The final public version of Windows 8 before launch has arrived, with updated features and a renewed push by Microsoft to persuade buyers its BYOD tools make it fit for business.
Microsoft has released the Windows 8 Release Preview, the final public version of the operating system before it goes on sale later in the year. Screenshot: Seth Rosenblatt/CNET News
As expected, Windows 8 Release Preview — Build 8400 — was pushed out by Microsoft to the public in 14 languages on Thursday. The final version is expected to be launched before November, so that it can be included in computers sold for Christmas.
"The Release Preview includes tens of thousands of improvements since the Windows 8 Consumer Preview build, including more personalisation options for the Start screen and improved multi-monitor support," Microsoft's Erwin Visser, senior director for Windows, wrote in a post to the Windows for Your Business blog. "This milestone signifies the final phase of development before Windows 8 is released to manufacturing and made available through Volume Licensing."
Windows 8 will give businesses the experiences people love and the enterprise-grade solutions IT departments need.– Erwin Visser, Microsoft
Microsoft took the opportunity of the launch to say again that the operating system is suited to corporate use, with a nod to the 'bring your own device' trend.
"Windows 8 will give businesses the experiences people love and the enterprise-grade solutions IT departments need," Visser said.
For example, the OS comes with new features for working remotely, locking down security anywhere and booting from a USB stick using the Windows To Go feature.
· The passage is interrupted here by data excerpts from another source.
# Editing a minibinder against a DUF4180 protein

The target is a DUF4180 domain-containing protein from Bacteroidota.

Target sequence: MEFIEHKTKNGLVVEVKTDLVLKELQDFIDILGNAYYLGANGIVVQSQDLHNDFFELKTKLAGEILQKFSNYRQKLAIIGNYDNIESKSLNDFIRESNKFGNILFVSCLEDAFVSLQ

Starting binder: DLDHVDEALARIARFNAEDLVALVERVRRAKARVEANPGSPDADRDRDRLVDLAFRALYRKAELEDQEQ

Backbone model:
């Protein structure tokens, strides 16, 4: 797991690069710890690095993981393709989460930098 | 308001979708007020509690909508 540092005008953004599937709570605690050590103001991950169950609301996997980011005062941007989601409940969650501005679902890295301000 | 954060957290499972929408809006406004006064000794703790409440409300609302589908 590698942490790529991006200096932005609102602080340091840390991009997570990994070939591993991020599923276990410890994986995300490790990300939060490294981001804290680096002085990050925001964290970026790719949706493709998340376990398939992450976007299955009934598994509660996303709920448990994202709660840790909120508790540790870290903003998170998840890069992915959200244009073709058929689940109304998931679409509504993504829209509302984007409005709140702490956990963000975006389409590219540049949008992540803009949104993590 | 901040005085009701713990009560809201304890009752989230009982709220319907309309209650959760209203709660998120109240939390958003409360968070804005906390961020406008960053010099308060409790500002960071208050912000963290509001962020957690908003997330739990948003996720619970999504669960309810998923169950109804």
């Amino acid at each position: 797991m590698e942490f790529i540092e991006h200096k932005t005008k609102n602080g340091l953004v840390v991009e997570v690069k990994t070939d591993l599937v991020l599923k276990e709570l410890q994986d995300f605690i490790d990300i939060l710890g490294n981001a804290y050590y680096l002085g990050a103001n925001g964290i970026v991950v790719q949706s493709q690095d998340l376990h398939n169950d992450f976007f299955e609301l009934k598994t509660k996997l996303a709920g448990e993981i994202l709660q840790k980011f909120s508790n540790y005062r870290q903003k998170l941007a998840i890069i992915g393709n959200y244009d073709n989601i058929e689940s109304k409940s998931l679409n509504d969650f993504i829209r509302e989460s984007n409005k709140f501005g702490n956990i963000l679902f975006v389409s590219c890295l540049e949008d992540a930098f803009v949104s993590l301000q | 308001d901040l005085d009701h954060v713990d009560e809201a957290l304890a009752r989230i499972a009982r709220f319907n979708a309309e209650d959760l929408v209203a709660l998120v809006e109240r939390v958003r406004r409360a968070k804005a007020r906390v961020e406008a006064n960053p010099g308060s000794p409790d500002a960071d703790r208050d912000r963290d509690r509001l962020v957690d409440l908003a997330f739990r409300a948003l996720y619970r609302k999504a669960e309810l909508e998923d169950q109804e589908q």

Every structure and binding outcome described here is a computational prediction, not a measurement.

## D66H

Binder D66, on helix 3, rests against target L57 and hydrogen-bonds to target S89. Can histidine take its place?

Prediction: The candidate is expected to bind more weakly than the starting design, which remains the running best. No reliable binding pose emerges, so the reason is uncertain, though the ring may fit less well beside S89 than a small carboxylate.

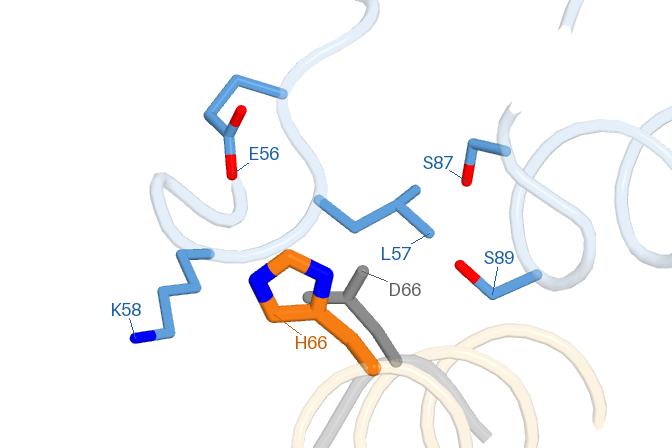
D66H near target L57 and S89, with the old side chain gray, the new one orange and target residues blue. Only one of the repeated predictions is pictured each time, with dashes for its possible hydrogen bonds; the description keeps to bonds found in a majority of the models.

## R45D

In addition, it has touch interfaces even for enterprise applications built in the new Metro user interface, Visser said.
However, Microsoft encouraged companies still on Windows XP to upgrade to Windows 7, rather than jump now to Windows 8, as the preceding operating system is more mature.
"We encourage you to accelerate your move to Windows 7 to experience dramatic savings and functionality over Windows XP," he said. "It's also a good time to consider a proof-of-concept or small pilot for Windows 8 so you can experience first hand the business benefits enabled by the new capabilities described above."
The USB-boot Windows To Go feature is a neat way for businesses to load a secure Windows OS onto any device, going by the hands-on look ZDNet UK got at CeBit earlier this year. Furthermore, by layering the Metro user interface over typical business applications, Microsoft envisages that people can manipulate data in more intuitive touch-oriented ways.
Microsoft also said that Adobe Flash Player is now fully integrated into IE 10. However, ZDNet UK's sister site CNET News reported that the Flash capability was not ready when it saw the software.
With the release of the Windows 8 Release Preview, Microsoft will continue gathering data on the operating system and will use this to make changes to the codebase to let the OS "maintain a quality level higher than Windows 7", Microsoft's Windows president Steven Sinofsky wrote in a blog post on Thursday.
If all goes to plan, the operating system could be released to manufacturing [RTM] before the end of July.
"If the feedback and telemetry on Windows 8 and Windows RT match our expectations, then we will enter the final phases of the RTM process in about two months," Sinofsky said. "If we are successful in that, then we are tracking to our shared goal of having PCs with Windows 8 and Windows RT available for the holidays."